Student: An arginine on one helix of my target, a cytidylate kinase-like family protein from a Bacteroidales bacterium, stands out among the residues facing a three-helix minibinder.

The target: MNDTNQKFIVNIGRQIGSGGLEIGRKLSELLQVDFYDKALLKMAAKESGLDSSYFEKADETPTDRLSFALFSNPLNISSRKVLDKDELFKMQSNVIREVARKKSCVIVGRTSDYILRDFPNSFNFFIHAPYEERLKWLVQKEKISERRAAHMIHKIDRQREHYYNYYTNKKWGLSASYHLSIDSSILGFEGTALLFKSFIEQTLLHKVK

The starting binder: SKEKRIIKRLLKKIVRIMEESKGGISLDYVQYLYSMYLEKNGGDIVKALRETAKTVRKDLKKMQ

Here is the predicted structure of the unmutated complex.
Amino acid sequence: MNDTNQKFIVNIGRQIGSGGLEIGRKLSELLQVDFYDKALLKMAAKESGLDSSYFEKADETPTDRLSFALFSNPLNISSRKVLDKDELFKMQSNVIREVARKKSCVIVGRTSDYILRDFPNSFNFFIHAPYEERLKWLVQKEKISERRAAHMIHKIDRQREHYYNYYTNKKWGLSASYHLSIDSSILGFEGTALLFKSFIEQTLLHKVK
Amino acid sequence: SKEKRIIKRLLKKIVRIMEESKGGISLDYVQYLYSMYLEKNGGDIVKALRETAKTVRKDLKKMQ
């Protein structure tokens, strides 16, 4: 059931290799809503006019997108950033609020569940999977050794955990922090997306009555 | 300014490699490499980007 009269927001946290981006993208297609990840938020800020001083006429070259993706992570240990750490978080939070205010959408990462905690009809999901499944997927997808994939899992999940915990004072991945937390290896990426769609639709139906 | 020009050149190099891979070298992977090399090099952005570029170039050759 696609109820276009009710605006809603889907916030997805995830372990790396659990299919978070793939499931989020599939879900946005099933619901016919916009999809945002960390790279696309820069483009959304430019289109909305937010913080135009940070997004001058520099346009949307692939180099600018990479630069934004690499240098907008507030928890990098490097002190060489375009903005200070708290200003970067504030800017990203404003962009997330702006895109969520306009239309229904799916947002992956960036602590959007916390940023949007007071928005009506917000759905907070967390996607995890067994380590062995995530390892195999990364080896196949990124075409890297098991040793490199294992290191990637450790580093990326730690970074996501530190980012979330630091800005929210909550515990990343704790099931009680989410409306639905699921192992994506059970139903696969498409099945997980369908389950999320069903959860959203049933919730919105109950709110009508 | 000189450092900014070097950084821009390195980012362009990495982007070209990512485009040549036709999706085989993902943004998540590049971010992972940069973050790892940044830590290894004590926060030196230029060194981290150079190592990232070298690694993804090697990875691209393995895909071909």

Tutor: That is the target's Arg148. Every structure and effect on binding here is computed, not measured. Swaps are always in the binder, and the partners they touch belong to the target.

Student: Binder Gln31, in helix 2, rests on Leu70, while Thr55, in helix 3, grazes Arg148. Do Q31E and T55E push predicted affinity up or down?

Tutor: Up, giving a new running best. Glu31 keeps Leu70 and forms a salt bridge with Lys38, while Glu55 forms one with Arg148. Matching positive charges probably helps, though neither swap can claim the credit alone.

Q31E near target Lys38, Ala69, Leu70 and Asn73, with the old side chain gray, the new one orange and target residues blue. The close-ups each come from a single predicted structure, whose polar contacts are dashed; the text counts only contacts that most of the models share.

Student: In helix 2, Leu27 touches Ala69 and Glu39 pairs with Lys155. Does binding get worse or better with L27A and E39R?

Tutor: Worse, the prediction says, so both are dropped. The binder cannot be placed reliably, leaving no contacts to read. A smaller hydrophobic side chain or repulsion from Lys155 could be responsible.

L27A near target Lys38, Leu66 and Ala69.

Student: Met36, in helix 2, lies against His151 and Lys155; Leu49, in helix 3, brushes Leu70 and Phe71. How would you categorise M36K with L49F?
----------
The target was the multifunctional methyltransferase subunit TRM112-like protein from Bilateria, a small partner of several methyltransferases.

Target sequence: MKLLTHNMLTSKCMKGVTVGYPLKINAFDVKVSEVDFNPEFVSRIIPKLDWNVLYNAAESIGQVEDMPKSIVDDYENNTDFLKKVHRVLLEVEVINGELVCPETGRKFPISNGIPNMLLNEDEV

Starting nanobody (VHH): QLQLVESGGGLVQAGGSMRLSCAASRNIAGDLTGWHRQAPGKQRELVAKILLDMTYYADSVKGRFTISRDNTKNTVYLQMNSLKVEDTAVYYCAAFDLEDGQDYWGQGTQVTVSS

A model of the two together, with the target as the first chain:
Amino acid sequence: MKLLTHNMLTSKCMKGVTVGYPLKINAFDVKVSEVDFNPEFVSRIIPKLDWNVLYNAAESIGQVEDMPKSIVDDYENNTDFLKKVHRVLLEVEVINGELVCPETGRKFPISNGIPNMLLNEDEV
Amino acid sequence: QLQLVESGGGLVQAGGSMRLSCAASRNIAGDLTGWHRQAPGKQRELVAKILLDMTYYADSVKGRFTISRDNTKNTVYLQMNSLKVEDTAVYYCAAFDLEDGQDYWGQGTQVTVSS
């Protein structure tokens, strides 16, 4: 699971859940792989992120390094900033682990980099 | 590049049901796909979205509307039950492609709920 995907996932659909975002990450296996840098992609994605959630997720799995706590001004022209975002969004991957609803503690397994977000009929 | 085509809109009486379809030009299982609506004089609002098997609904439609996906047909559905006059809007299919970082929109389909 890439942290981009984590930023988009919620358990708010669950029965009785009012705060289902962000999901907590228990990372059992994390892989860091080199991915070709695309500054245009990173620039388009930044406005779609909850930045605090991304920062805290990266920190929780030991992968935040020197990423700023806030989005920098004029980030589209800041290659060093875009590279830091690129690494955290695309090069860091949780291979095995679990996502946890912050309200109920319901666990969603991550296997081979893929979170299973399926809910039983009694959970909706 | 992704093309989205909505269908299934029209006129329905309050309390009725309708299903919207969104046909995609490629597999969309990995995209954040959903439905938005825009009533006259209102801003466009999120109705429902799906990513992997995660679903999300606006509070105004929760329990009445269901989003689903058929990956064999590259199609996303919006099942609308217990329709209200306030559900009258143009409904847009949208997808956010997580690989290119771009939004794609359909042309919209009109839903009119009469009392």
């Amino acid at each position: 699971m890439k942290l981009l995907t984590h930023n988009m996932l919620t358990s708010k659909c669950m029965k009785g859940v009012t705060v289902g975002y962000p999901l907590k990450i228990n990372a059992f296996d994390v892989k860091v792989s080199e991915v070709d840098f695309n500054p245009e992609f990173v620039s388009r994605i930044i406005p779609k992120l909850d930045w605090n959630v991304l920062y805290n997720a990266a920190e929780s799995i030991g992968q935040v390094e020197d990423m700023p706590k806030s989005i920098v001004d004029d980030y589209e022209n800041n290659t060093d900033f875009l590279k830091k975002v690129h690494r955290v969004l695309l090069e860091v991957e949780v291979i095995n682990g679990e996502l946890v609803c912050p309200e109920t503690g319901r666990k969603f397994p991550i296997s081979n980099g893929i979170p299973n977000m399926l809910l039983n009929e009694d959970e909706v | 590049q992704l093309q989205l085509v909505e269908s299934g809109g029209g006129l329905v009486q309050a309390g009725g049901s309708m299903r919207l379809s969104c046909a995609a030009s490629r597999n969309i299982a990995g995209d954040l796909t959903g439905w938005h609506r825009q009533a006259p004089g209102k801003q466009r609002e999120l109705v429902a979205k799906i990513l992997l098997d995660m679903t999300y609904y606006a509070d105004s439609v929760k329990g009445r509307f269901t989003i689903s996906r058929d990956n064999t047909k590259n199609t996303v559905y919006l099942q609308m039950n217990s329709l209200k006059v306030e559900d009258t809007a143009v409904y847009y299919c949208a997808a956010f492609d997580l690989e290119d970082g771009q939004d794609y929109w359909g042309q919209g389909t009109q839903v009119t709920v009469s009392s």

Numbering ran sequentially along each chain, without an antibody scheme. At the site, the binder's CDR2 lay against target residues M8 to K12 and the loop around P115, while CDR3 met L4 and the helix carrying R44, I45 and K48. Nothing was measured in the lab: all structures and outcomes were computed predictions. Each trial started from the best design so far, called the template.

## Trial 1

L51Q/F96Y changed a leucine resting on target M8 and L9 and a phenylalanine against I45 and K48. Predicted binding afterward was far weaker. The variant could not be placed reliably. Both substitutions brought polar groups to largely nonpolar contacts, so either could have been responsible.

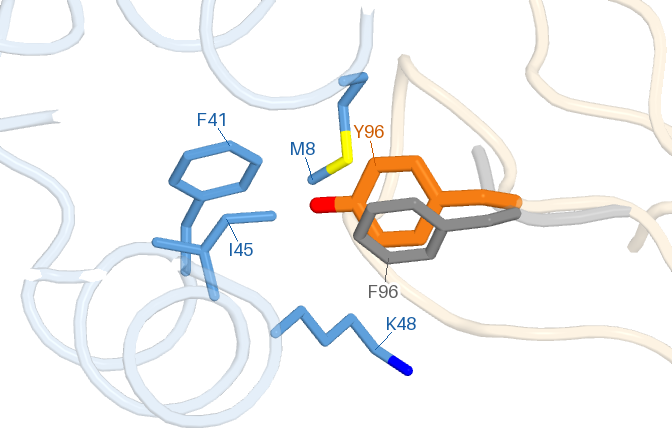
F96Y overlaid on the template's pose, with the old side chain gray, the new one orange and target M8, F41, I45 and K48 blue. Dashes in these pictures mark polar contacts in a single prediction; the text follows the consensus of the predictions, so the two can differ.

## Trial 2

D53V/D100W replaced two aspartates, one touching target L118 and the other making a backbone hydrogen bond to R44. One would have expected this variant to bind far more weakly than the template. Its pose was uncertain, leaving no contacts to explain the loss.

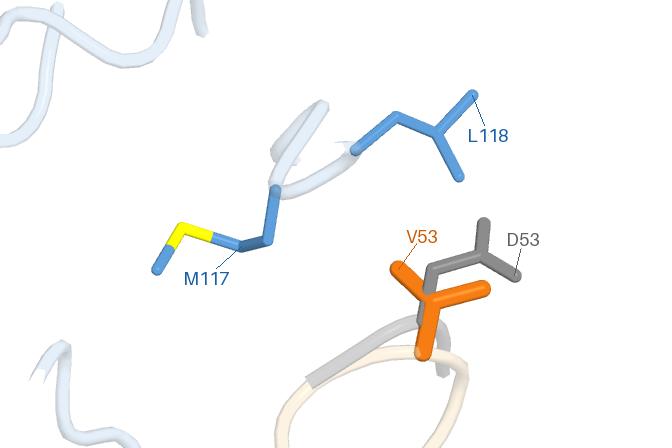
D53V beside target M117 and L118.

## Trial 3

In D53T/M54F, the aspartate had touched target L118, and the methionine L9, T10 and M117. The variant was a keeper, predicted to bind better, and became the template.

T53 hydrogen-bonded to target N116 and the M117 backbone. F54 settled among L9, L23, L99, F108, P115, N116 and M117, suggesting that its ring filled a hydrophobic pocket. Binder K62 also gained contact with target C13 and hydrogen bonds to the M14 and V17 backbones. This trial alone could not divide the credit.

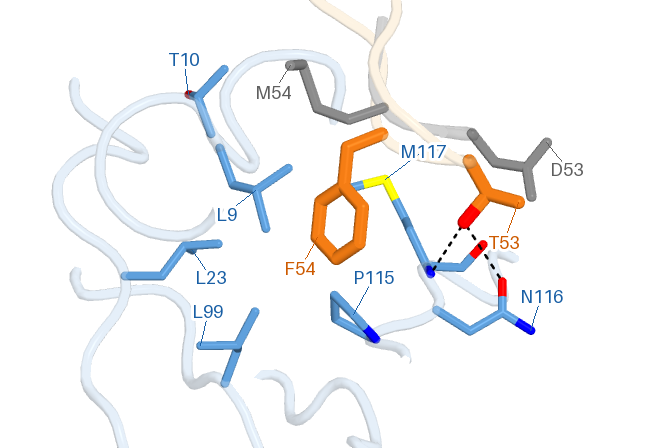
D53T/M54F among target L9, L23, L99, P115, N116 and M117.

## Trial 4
----------
TASK TO CARRY OUT: From the data above, copy each line where the string "QLQLVESGGGLVQAGGSMRLSCAASRNIAGDLTGWHRQAPGKQRELVAKILLDMTYYADSVKGRFTISRDNTKNTVYLQMNSLKVEDTAVYYCAAFDLEDGQDYWGQGTQVTVSS" appears.

RESULT OF THIS EXERCISE:
Starting nanobody (VHH): QLQLVESGGGLVQAGGSMRLSCAASRNIAGDLTGWHRQAPGKQRELVAKILLDMTYYADSVKGRFTISRDNTKNTVYLQMNSLKVEDTAVYYCAAFDLEDGQDYWGQGTQVTVSS
Amino acid sequence: QLQLVESGGGLVQAGGSMRLSCAASRNIAGDLTGWHRQAPGKQRELVAKILLDMTYYADSVKGRFTISRDNTKNTVYLQMNSLKVEDTAVYYCAAFDLEDGQDYWGQGTQVTVSS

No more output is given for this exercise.